Les médias télévisés sont également sollicités pour que les émissions ou les journaux soient diffusés avec un traducteur en langue des signes.

C’EST L’UNION QUI FAIT LA FORCE !

“Ça se fait un petit peu à l’heure actuelle, mais ce n’est pas suffisant, il faudrait que ce soit systématique.”
Dans le même ordre d’idées, l’association œuvre pour que les documents administratifs soient retranscrits en braille. “Nous travaillons actuellement dans ce sens avec la maison de la communication François-Mitterrand pour l’étiquetage des vidéos.”
En agitant le microcosme réunionnais à grands renforts de journées d’information et de sensibilisation, Dassî entend bien faire bouger les choses. Sœur Marie-Bernadette tient à souligner : “Nous ne nous adressons pas seulement aux personnes handicapées, Dassî est destinée à tous les publics, professionnels, parents d’enfants sourds, administration, ou plus simplement, à ceux qui ont envie de communiquer. Nous donnons ainsi des cours de langue des signes adaptés à tous les publics et nous initions également à l’écriture braille.”

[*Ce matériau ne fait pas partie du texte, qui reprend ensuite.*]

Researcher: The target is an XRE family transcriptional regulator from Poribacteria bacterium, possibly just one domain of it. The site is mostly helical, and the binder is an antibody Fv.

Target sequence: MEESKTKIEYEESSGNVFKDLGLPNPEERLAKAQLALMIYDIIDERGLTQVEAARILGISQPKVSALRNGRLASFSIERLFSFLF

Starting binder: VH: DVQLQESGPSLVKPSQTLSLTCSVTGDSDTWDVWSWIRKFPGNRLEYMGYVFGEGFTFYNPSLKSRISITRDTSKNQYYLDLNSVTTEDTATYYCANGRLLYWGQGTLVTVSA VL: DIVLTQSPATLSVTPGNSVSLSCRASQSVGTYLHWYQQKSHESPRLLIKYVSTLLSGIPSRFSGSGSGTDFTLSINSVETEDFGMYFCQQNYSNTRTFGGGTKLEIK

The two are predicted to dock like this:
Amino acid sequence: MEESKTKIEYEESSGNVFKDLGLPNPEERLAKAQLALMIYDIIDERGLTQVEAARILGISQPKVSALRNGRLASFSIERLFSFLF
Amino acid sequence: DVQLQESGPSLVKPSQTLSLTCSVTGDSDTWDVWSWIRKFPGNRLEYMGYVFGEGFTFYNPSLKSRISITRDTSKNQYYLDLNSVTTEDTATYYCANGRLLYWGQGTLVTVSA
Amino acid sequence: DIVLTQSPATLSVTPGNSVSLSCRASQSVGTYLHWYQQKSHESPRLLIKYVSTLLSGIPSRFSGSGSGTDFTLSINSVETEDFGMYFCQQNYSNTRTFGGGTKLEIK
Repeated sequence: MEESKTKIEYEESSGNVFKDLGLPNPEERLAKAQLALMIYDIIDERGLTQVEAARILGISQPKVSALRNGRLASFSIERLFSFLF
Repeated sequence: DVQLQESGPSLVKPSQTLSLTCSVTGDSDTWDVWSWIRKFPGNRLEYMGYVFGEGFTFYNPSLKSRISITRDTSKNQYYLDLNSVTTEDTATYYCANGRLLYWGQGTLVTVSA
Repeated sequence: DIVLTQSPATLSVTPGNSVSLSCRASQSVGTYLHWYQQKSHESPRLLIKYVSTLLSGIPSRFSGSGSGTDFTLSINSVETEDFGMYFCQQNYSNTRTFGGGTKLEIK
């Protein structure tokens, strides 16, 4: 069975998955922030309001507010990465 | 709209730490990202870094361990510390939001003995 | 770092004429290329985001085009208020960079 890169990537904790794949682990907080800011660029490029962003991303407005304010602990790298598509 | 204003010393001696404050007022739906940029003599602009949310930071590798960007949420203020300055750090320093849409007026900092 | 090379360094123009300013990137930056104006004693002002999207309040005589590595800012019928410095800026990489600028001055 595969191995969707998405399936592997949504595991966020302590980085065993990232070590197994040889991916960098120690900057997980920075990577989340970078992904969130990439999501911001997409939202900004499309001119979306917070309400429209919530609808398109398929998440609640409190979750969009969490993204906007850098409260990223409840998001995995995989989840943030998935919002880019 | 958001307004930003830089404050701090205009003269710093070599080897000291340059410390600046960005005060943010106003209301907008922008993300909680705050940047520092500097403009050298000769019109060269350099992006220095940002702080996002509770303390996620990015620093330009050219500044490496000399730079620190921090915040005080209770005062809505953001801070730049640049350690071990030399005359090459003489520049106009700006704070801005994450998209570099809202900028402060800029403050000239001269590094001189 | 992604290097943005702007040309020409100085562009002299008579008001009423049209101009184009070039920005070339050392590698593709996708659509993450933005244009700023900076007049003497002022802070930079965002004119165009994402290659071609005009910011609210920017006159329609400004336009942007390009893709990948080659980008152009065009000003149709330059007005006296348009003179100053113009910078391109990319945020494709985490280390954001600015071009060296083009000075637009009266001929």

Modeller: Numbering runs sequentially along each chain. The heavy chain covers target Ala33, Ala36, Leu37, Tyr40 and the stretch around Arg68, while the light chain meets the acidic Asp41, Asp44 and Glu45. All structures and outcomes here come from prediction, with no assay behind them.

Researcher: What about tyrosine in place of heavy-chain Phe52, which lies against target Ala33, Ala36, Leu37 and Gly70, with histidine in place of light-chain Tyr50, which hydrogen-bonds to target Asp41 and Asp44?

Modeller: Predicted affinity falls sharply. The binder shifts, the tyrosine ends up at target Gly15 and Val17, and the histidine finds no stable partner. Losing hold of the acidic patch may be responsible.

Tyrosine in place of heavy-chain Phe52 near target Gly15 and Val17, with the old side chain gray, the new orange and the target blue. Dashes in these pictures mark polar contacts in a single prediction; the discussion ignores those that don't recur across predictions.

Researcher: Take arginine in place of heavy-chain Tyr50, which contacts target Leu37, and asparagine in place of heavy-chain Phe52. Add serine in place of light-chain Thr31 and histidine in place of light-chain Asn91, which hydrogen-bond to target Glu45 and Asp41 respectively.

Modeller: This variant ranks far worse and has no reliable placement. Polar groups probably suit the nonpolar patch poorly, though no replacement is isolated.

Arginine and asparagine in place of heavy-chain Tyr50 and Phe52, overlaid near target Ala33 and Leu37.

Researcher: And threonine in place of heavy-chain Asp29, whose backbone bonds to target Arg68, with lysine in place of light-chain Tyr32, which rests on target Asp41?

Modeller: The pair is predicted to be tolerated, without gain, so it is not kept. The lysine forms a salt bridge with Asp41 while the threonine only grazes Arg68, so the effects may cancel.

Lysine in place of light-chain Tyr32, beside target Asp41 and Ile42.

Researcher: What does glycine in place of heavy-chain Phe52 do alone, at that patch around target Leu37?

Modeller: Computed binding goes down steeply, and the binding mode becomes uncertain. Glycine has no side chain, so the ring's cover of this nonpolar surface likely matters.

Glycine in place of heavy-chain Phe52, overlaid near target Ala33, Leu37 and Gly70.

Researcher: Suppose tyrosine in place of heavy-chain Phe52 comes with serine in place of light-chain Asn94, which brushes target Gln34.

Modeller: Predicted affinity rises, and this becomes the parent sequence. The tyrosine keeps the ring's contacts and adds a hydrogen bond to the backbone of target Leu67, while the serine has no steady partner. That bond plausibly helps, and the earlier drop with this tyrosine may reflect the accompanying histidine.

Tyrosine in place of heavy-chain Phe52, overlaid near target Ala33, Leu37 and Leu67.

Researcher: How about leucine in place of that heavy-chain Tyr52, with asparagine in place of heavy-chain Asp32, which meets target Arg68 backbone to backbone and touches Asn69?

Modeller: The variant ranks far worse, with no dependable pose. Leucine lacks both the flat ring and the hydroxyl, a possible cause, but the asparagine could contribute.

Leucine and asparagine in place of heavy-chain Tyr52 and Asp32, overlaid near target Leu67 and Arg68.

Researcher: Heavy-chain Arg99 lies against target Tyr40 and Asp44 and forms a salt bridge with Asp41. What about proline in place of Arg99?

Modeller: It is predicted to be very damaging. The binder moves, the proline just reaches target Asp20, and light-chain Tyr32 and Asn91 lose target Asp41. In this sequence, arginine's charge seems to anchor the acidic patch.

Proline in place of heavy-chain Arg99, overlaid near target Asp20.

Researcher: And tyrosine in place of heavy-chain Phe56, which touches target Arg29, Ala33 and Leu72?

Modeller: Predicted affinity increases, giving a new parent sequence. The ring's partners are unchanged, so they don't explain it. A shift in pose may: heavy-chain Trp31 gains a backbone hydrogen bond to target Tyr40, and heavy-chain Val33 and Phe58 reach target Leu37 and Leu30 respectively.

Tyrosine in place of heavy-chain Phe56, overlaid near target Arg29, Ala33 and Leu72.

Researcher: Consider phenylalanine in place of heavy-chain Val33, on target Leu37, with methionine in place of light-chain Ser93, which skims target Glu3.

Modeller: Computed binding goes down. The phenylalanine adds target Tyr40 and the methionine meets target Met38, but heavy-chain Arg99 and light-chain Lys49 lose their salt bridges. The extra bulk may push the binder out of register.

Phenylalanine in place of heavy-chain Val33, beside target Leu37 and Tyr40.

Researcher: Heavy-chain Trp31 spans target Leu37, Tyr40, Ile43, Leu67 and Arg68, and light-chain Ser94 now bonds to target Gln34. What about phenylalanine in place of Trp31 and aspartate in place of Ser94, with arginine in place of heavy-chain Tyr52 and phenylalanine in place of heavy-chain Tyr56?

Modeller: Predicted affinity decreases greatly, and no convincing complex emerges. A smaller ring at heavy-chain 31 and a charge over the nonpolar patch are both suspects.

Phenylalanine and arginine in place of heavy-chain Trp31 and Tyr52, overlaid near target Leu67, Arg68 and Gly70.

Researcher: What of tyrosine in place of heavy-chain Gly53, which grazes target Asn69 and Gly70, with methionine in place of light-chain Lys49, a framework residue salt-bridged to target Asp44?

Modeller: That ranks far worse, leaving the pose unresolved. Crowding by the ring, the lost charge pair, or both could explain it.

Un fois l’information ingérée, les sensoriels peuvent accéder à la culture proprement dite.
“Un effort devrait être engagé à ce niveau auprès des administrations. Pour une manifestation comme le printemps des musées, il n’y avait pas de tracts en braille, pas d’information relayée en langue des signes. C’est mon grand regret. Nous l’aurions su avant, nous aurions fait des démarches pour que cela soit fait.
Notre action consiste aussi à se mobiliser pour que les administrations fassent ce type de choses.”
Les pièces de théâtre ou les conférences en langue des signes existent déjà, même si la pratique n’est pas très répandue. “Il faudrait en revanche, pour les expositions de photos ou de peinture, mettre les informations relatives aux œuvres en braille, et pourquoi pas une reproduction complète en braille ?” Les démarches auprès des diverses instances municipales se heurtent toutefois à une certaine indifférence polie.
Du coup, les demandes relatives aux documents en braille ou les propositions de traduction en langue des signes pour les manifestations sont à réitérer à chaque animation.
C’est une évidence : la mise en place des dispositifs pour les handicapés n’est pas inscrite dans les réflexes administratifs.
Sœur Marie-Bernadette, qui énonce cette réalité, s’arrête un instant de parler, avec une franche ferveur peinte sur le visage : “Un jour quelqu’un, dans une administration, m’a même dit : il y a trop peu de personnes concernées. Même s’il n’y avait qu’une personne, une seule personne, il faudrait faire quelque chose ! Et puis, si nous étions plus nombreux à nous battre, nous serions mieux entendus.”
À côté de nous, une jeune femme aveugle explique à une autre personne, émue, les difficultés qu’elle rencontre dans sa vie quotidienne, les petits tracas qui s’accumulent et qui empoisonnent son existence. Alors, sortir seule, aller au théâtre ou à une exposition, ce n’est pas encore vraiment à l’ordre du jour.
Le chemin qui mène à la culture est parfois tortueux. S’il est facile d’imaginer des actions telles que des visites guidées adaptées aux déficients sensoriels, comme par exemple l’Aquarium de Saint-Gilles ou le Jardin des épices, la mise en place de ces activités est bridée par la lenteur de la mobilisation.
Dassî travaille en ce moment avec l’Office du tourisme de Saint-Denis pour que le parcours des journées du patrimoine, programmées en septembre prochain, bénéficie d’une traduction en langue des signes.
Et pourquoi ne pas imaginer des initiations à la céramique, à la danse, à la percussion africaine… Tout est question de moyens humains et financiers.
C’est Sœur Marie-Bernadette, qui martèle, en guise de conclusion : “J’ai appris cela, oui. Quand on est peu à se battre, on est faible. À l’inverse, plus on est nombreux, plus on est fort.”